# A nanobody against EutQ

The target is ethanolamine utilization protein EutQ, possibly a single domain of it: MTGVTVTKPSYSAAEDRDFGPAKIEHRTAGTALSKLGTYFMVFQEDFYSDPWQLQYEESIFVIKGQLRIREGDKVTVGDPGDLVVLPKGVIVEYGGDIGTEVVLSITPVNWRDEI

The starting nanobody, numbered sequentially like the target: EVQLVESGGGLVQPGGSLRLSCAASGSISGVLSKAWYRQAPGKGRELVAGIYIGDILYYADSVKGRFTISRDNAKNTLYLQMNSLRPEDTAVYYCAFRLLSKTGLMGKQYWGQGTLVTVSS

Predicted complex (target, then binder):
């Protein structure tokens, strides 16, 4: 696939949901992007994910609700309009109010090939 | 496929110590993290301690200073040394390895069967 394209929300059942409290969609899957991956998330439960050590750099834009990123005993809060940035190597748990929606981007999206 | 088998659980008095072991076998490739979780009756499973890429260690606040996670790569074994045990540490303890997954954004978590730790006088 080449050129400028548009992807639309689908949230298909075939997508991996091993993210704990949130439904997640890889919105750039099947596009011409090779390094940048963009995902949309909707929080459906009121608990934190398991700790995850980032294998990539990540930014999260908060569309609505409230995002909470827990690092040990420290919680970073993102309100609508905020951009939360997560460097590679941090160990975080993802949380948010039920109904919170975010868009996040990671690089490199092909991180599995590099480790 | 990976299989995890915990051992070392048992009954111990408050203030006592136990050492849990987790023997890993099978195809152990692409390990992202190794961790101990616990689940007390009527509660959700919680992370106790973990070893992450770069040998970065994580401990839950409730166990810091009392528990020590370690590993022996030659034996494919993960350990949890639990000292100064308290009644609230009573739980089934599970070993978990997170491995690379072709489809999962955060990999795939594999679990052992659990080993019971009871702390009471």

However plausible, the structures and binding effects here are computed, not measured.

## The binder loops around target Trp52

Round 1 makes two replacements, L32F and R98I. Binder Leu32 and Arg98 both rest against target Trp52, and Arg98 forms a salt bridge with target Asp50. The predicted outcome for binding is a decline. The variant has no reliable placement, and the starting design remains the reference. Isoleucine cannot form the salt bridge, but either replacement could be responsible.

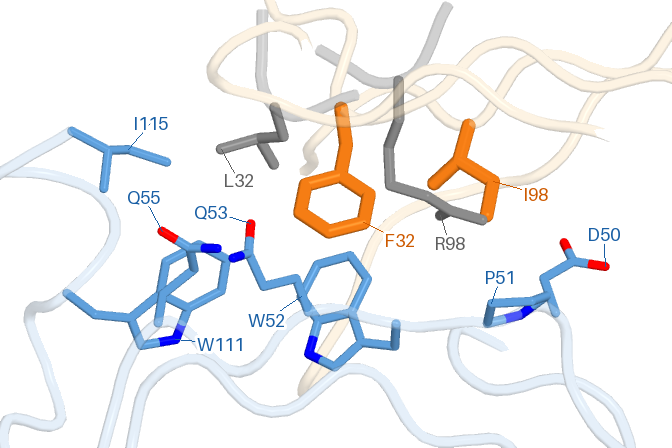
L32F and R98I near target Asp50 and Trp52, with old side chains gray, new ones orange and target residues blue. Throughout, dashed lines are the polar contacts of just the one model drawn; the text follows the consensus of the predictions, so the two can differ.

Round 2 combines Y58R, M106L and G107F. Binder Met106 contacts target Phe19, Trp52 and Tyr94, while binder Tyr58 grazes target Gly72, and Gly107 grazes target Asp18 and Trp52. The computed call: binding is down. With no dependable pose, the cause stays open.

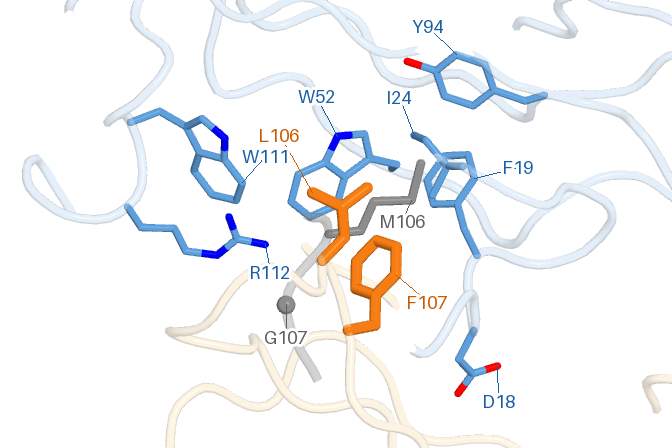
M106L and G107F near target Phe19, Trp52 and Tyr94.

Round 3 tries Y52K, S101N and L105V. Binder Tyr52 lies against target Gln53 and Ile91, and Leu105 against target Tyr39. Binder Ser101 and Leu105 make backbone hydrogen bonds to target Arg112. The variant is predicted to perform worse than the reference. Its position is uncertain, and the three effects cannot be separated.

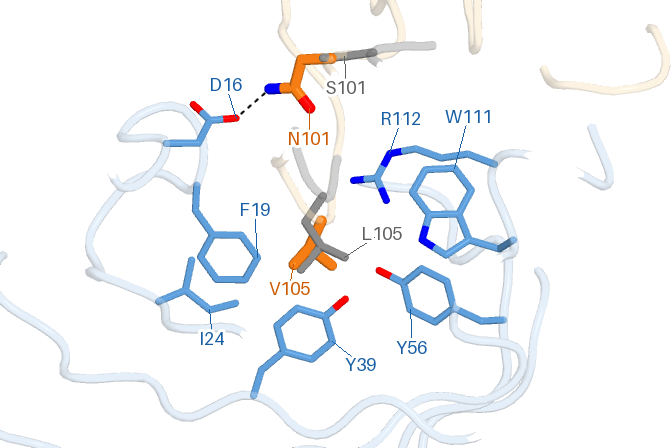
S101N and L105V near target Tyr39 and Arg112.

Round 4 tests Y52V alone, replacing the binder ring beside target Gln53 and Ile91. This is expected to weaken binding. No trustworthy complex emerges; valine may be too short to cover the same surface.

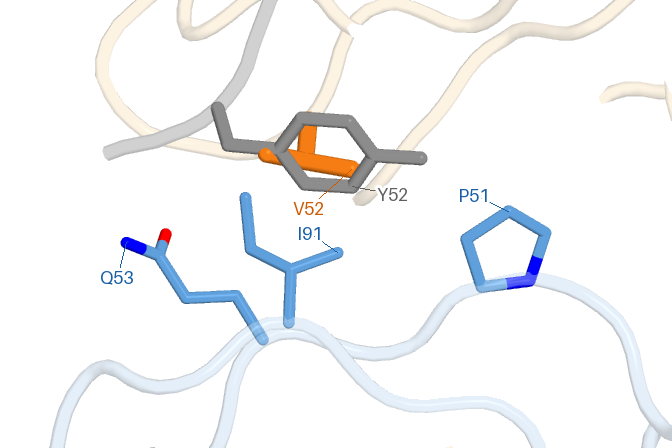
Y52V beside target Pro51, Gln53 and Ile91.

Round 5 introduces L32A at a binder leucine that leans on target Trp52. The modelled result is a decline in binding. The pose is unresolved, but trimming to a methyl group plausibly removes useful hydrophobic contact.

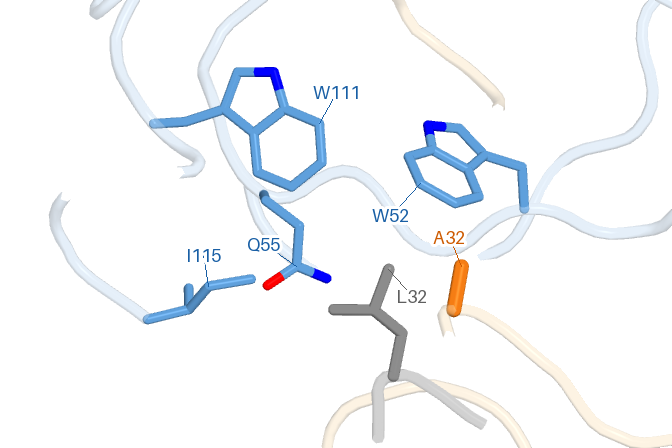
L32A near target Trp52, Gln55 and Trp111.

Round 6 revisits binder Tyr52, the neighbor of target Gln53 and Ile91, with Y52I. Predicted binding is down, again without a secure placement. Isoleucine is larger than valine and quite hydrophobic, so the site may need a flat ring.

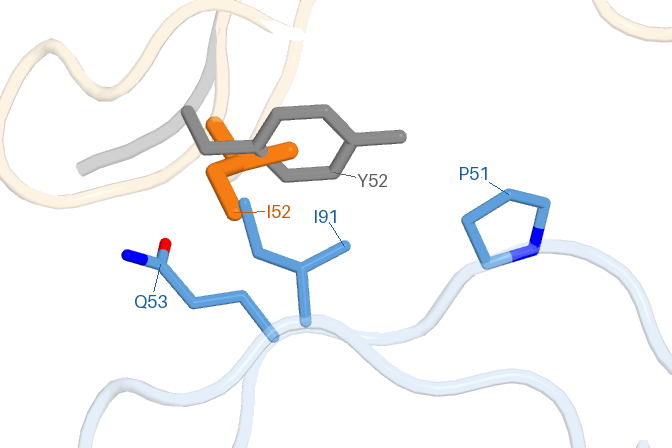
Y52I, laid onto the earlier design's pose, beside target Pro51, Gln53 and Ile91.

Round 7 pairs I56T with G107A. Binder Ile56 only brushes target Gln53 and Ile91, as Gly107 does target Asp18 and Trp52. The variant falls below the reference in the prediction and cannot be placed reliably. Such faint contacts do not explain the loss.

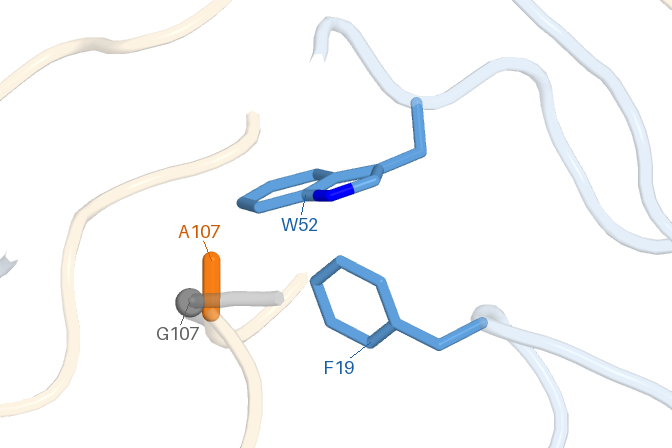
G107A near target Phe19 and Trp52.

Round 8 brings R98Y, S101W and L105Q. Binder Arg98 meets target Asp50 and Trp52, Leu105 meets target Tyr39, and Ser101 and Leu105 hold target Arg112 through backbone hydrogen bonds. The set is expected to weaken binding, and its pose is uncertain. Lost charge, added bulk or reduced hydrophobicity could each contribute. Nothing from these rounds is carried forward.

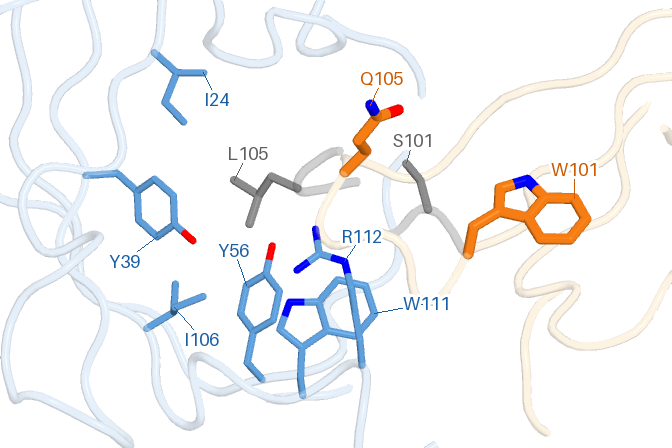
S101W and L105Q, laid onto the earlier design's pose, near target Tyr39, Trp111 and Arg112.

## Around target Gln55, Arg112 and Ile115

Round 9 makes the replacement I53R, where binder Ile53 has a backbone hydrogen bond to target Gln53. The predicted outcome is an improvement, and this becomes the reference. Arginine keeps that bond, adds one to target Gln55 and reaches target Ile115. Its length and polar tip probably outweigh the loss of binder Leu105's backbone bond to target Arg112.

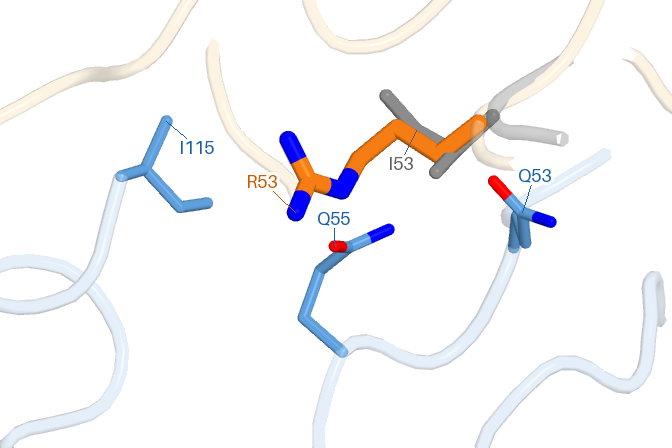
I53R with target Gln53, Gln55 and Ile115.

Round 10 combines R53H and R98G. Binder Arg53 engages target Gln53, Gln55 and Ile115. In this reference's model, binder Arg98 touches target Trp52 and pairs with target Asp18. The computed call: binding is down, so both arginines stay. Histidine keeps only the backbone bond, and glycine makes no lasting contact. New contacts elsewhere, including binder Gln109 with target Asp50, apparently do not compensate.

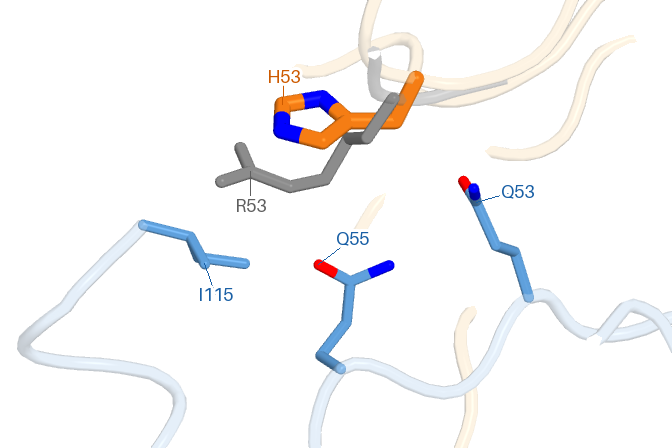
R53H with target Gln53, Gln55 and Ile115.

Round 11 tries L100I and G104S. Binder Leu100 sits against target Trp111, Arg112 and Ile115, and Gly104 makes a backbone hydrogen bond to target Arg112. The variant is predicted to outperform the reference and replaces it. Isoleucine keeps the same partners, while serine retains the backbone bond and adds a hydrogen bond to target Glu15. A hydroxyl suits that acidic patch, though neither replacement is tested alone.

★ ★ ★ ★

- _ACTION ITEM_
Only one stretch of the listing above is to be duplicated: the lines from the one containing "L32A near target Trp52, Gln55 and Trp111." through the one containing "G107A near target Phe19 and Trp52.", both included. Copy them exactly, minus the pictures.

- _TASK ANSWER_
L32A near target Trp52, Gln55 and Trp111.

Round 6 revisits binder Tyr52, the neighbor of target Gln53 and Ile91, with Y52I. Predicted binding is down, again without a secure placement. Isoleucine is larger than valine and quite hydrophobic, so the site may need a flat ring.

Y52I, laid onto the earlier design's pose, beside target Pro51, Gln53 and Ile91.

Round 7 pairs I56T with G107A. Binder Ile56 only brushes target Gln53 and Ile91, as Gly107 does target Asp18 and Trp52. The variant falls below the reference in the prediction and cannot be placed reliably. Such faint contacts do not explain the loss.

G107A near target Phe19 and Trp52.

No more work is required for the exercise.